··· Dataset

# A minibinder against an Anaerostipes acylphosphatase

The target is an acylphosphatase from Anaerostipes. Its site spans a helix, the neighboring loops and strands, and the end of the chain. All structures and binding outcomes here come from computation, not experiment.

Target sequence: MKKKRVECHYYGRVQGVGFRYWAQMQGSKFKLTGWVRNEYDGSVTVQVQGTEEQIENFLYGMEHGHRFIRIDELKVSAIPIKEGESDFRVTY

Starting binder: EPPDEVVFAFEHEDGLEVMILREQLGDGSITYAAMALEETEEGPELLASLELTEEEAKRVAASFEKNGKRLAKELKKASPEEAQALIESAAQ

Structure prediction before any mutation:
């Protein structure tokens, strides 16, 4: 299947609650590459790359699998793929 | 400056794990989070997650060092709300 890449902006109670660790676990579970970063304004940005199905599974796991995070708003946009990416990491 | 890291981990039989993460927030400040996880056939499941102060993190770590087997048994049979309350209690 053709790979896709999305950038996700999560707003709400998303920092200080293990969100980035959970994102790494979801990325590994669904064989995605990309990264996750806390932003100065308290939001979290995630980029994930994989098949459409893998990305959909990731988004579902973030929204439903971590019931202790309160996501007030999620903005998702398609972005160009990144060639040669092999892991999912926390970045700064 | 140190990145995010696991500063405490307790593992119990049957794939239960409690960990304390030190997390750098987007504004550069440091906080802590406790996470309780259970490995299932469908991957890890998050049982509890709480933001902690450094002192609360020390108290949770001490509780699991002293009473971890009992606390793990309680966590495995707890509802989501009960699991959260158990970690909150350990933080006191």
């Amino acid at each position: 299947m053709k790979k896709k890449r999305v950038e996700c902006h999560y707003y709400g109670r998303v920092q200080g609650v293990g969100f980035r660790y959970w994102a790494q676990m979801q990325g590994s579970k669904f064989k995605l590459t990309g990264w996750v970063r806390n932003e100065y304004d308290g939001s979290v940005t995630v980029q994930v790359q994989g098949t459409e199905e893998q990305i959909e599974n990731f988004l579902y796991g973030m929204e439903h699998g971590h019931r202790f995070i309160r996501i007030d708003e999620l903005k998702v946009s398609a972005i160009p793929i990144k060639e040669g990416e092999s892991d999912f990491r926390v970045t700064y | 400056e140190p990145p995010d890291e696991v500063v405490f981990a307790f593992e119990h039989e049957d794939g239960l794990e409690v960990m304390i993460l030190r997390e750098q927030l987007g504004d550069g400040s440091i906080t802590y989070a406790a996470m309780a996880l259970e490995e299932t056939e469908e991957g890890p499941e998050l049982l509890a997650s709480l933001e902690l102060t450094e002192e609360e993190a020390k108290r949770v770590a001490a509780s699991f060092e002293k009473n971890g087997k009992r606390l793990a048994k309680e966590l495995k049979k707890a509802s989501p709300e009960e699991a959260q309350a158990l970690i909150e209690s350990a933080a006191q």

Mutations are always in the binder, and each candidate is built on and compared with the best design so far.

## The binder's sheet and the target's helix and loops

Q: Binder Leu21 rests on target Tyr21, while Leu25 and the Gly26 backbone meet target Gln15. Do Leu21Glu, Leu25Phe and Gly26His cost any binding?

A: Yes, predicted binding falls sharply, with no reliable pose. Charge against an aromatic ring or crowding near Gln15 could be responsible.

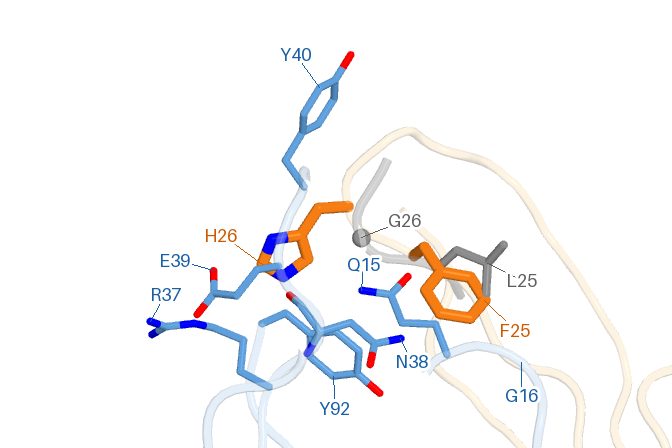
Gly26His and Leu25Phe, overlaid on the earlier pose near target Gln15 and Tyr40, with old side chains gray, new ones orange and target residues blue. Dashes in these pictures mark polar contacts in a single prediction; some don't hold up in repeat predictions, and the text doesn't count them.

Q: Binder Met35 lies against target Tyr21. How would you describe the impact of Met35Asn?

······

▶ _Activity_:
Your answer should be every line above, written out exactly, with no pictures.

▶ _Response for this exercise_:
# A minibinder against an Anaerostipes acylphosphatase

The target is an acylphosphatase from Anaerostipes. Its site spans a helix, the neighboring loops and strands, and the end of the chain. All structures and binding outcomes here come from computation, not experiment.

Target sequence: MKKKRVECHYYGRVQGVGFRYWAQMQGSKFKLTGWVRNEYDGSVTVQVQGTEEQIENFLYGMEHGHRFIRIDELKVSAIPIKEGESDFRVTY

Starting binder: EPPDEVVFAFEHEDGLEVMILREQLGDGSITYAAMALEETEEGPELLASLELTEEEAKRVAASFEKNGKRLAKELKKASPEEAQALIESAAQ

Structure prediction before any mutation:
């Protein structure tokens, strides 16, 4: 299947609650590459790359699998793929 | 400056794990989070997650060092709300 890449902006109670660790676990579970970063304004940005199905599974796991995070708003946009990416990491 | 890291981990039989993460927030400040996880056939499941102060993190770590087997048994049979309350209690 053709790979896709999305950038996700999560707003709400998303920092200080293990969100980035959970994102790494979801990325590994669904064989995605990309990264996750806390932003100065308290939001979290995630980029994930994989098949459409893998990305959909990731988004579902973030929204439903971590019931202790309160996501007030999620903005998702398609972005160009990144060639040669092999892991999912926390970045700064 | 140190990145995010696991500063405490307790593992119990049957794939239960409690960990304390030190997390750098987007504004550069440091906080802590406790996470309780259970490995299932469908991957890890998050049982509890709480933001902690450094002192609360020390108290949770001490509780699991002293009473971890009992606390793990309680966590495995707890509802989501009960699991959260158990970690909150350990933080006191």
């Amino acid at each position: 299947m053709k790979k896709k890449r999305v950038e996700c902006h999560y707003y709400g109670r998303v920092q200080g609650v293990g969100f980035r660790y959970w994102a790494q676990m979801q990325g590994s579970k669904f064989k995605l590459t990309g990264w996750v970063r806390n932003e100065y304004d308290g939001s979290v940005t995630v980029q994930v790359q994989g098949t459409e199905e893998q990305i959909e599974n990731f988004l579902y796991g973030m929204e439903h699998g971590h019931r202790f995070i309160r996501i007030d708003e999620l903005k998702v946009s398609a972005i160009p793929i990144k060639e040669g990416e092999s892991d999912f990491r926390v970045t700064y | 400056e140190p990145p995010d890291e696991v500063v405490f981990a307790f593992e119990h039989e049957d794939g239960l794990e409690v960990m304390i993460l030190r997390e750098q927030l987007g504004d550069g400040s440091i906080t802590y989070a406790a996470m309780a996880l259970e490995e299932t056939e469908e991957g890890p499941e998050l049982l509890a997650s709480l933001e902690l102060t450094e002192e609360e993190a020390k108290r949770v770590a001490a509780s699991f060092e002293k009473n971890g087997k009992r606390l793990a048994k309680e966590l495995k049979k707890a509802s989501p709300e009960e699991a959260q309350a158990l970690i909150e209690s350990a933080a006191q």

Mutations are always in the binder, and each candidate is built on and compared with the best design so far.

## The binder's sheet and the target's helix and loops

Q: Binder Leu21 rests on target Tyr21, while Leu25 and the Gly26 backbone meet target Gln15. Do Leu21Glu, Leu25Phe and Gly26His cost any binding?

A: Yes, predicted binding falls sharply, with no reliable pose. Charge against an aromatic ring or crowding near Gln15 could be responsible.

Gly26His and Leu25Phe, overlaid on the earlier pose near target Gln15 and Tyr40, with old side chains gray, new ones orange and target residues blue. Dashes in these pictures mark polar contacts in a single prediction; some don't hold up in repeat predictions, and the text doesn't count them.

Q: Binder Met35 lies against target Tyr21. How would you describe the impact of Met35Asn?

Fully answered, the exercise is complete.